[[ Working data, beginning ]]
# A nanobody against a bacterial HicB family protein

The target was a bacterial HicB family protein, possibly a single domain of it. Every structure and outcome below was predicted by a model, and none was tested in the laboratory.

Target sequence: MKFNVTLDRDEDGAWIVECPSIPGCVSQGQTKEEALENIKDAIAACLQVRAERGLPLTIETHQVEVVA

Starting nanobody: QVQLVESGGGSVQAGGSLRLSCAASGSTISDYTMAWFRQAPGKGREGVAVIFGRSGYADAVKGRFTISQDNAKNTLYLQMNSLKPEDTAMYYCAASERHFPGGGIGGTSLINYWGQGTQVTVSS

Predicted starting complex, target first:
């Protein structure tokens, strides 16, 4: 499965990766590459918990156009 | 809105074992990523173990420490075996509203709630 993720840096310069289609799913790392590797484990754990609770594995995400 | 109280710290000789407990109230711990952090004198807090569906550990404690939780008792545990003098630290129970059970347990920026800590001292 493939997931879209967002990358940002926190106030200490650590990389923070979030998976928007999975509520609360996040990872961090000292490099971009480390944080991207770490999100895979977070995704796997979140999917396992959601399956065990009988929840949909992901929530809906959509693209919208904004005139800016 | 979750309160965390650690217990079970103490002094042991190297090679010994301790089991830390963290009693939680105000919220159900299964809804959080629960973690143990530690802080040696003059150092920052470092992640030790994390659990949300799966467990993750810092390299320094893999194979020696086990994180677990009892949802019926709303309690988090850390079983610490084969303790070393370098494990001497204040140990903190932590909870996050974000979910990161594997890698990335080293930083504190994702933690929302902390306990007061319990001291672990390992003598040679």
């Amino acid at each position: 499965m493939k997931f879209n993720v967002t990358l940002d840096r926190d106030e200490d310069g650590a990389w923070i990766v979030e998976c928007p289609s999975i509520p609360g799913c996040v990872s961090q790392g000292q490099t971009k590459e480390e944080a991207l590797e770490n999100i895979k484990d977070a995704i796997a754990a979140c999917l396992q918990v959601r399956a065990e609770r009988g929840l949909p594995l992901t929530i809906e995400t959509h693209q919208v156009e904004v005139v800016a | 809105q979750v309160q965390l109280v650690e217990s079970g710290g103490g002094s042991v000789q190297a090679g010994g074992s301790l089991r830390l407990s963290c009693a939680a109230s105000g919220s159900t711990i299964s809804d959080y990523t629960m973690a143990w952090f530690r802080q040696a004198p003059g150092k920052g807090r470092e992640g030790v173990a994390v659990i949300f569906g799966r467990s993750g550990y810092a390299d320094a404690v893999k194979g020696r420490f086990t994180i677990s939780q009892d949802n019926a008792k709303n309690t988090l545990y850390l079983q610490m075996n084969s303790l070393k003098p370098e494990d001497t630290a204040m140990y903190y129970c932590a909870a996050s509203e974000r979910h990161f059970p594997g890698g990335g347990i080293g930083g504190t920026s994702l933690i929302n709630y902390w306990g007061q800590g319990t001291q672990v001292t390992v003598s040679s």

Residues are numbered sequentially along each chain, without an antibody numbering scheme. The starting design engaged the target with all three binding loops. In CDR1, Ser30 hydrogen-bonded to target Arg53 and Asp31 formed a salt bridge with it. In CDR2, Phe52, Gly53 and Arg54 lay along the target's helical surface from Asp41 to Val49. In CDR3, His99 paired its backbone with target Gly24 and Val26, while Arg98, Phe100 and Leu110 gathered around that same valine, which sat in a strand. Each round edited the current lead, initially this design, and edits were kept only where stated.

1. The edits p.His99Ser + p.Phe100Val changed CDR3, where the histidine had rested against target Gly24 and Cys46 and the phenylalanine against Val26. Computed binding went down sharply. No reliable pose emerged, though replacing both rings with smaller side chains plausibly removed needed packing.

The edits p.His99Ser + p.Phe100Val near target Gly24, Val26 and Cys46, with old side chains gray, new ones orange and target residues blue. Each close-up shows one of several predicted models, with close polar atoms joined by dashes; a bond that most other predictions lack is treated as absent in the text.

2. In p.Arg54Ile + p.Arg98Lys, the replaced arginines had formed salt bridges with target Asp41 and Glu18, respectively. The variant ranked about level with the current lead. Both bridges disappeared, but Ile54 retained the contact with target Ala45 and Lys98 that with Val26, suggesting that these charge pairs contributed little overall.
[[ Working data, end ]]
[[ Working data, beginning ]]
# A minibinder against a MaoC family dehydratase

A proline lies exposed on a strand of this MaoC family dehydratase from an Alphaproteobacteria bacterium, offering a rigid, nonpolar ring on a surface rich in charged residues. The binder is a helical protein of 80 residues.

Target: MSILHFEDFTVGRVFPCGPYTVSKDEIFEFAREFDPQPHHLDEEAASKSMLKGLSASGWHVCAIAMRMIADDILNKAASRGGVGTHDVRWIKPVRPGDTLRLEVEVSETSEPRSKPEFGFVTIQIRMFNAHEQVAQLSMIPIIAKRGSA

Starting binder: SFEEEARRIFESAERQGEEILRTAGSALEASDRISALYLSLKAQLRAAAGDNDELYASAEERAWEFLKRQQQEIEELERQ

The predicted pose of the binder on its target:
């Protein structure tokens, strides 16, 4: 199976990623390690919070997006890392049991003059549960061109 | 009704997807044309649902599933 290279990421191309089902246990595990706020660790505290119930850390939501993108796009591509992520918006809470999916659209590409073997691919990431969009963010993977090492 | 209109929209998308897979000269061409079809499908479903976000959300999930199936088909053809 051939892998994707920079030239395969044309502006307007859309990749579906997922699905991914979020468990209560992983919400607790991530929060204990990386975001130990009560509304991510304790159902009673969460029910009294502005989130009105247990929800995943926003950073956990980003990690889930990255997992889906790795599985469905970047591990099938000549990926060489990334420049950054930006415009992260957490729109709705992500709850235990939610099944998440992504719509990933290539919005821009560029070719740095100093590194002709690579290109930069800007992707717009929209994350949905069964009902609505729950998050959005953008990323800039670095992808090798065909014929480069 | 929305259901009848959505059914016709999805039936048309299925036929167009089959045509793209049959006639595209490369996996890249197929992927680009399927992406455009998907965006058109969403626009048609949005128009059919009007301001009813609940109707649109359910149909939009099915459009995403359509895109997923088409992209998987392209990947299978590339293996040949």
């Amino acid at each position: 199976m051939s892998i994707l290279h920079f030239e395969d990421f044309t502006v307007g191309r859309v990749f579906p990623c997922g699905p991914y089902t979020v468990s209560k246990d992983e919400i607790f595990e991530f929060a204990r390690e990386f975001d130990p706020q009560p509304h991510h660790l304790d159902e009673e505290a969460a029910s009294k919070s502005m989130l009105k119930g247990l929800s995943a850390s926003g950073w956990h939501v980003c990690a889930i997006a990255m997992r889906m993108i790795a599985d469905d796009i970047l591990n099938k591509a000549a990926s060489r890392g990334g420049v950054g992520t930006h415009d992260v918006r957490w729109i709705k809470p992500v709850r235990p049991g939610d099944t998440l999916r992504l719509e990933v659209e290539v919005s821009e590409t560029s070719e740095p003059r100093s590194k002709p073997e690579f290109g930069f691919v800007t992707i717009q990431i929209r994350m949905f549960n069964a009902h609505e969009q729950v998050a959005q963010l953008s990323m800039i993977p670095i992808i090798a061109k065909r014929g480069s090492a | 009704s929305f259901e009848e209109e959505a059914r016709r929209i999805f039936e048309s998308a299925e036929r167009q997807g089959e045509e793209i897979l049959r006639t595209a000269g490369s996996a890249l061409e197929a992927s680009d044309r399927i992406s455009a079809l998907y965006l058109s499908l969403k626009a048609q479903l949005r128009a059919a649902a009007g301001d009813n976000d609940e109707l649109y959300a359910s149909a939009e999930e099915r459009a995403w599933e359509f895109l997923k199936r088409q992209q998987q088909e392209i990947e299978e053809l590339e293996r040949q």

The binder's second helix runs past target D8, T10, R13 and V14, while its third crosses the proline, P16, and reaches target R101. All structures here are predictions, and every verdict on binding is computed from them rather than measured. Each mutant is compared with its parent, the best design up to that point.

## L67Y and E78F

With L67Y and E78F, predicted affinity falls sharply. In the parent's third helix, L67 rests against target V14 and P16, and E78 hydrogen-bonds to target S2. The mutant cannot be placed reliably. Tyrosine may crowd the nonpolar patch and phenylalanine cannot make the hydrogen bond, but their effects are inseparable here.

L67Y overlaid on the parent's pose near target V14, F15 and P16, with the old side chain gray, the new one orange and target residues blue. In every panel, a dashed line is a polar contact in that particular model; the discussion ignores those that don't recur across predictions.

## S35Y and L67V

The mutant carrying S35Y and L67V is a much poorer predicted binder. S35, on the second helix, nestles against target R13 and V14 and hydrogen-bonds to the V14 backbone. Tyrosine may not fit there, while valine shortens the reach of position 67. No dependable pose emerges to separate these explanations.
[[ Working data, end ]]
[[ Working data, beginning ]]
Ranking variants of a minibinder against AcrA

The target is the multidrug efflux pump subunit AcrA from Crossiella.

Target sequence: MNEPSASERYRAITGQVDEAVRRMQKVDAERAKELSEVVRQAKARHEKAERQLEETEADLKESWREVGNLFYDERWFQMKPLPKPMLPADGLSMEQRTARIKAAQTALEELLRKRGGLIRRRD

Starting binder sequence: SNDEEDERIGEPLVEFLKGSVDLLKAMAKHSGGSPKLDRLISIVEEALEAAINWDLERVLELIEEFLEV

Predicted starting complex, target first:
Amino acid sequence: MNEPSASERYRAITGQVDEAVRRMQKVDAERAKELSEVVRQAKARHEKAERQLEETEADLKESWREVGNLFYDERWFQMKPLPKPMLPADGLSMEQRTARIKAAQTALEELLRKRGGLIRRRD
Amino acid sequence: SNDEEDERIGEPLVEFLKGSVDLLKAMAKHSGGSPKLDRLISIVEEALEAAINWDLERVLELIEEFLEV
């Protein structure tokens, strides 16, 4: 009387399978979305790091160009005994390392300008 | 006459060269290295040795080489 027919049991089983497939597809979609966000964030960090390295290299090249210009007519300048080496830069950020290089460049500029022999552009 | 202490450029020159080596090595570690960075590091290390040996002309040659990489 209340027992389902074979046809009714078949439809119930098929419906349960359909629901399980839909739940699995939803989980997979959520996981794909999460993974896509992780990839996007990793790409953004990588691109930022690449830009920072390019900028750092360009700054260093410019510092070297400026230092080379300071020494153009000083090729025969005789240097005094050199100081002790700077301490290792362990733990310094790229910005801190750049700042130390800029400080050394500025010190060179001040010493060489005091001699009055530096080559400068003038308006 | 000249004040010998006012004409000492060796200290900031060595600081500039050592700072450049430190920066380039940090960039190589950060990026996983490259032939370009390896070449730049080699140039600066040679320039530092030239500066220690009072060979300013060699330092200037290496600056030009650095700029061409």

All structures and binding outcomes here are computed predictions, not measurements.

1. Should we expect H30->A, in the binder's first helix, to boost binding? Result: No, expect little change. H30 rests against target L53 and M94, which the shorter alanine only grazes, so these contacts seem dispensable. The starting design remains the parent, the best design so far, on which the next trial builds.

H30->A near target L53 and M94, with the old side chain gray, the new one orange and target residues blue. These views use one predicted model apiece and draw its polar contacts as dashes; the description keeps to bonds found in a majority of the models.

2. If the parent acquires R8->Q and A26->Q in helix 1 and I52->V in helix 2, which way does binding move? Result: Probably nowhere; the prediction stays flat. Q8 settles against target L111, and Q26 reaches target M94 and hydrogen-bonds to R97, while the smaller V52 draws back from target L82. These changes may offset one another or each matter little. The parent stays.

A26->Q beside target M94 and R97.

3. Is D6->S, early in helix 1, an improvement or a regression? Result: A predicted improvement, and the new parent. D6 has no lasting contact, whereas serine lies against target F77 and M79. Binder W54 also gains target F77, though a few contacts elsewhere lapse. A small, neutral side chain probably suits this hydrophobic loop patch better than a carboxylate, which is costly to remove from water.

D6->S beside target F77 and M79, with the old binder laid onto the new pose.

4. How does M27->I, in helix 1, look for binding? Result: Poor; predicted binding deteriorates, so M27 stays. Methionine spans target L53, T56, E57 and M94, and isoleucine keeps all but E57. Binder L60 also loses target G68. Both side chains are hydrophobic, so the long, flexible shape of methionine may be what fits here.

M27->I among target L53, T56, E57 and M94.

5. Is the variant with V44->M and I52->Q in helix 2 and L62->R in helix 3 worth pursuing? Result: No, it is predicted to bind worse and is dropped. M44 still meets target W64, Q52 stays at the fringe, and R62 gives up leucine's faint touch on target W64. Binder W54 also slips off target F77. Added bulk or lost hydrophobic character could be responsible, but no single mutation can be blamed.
[[ Working data, end ]]
§ **What you should do**
For every line in the entries above that contains "bacterial", add one to a count, and give that number by itself.

§ **Your solution**
2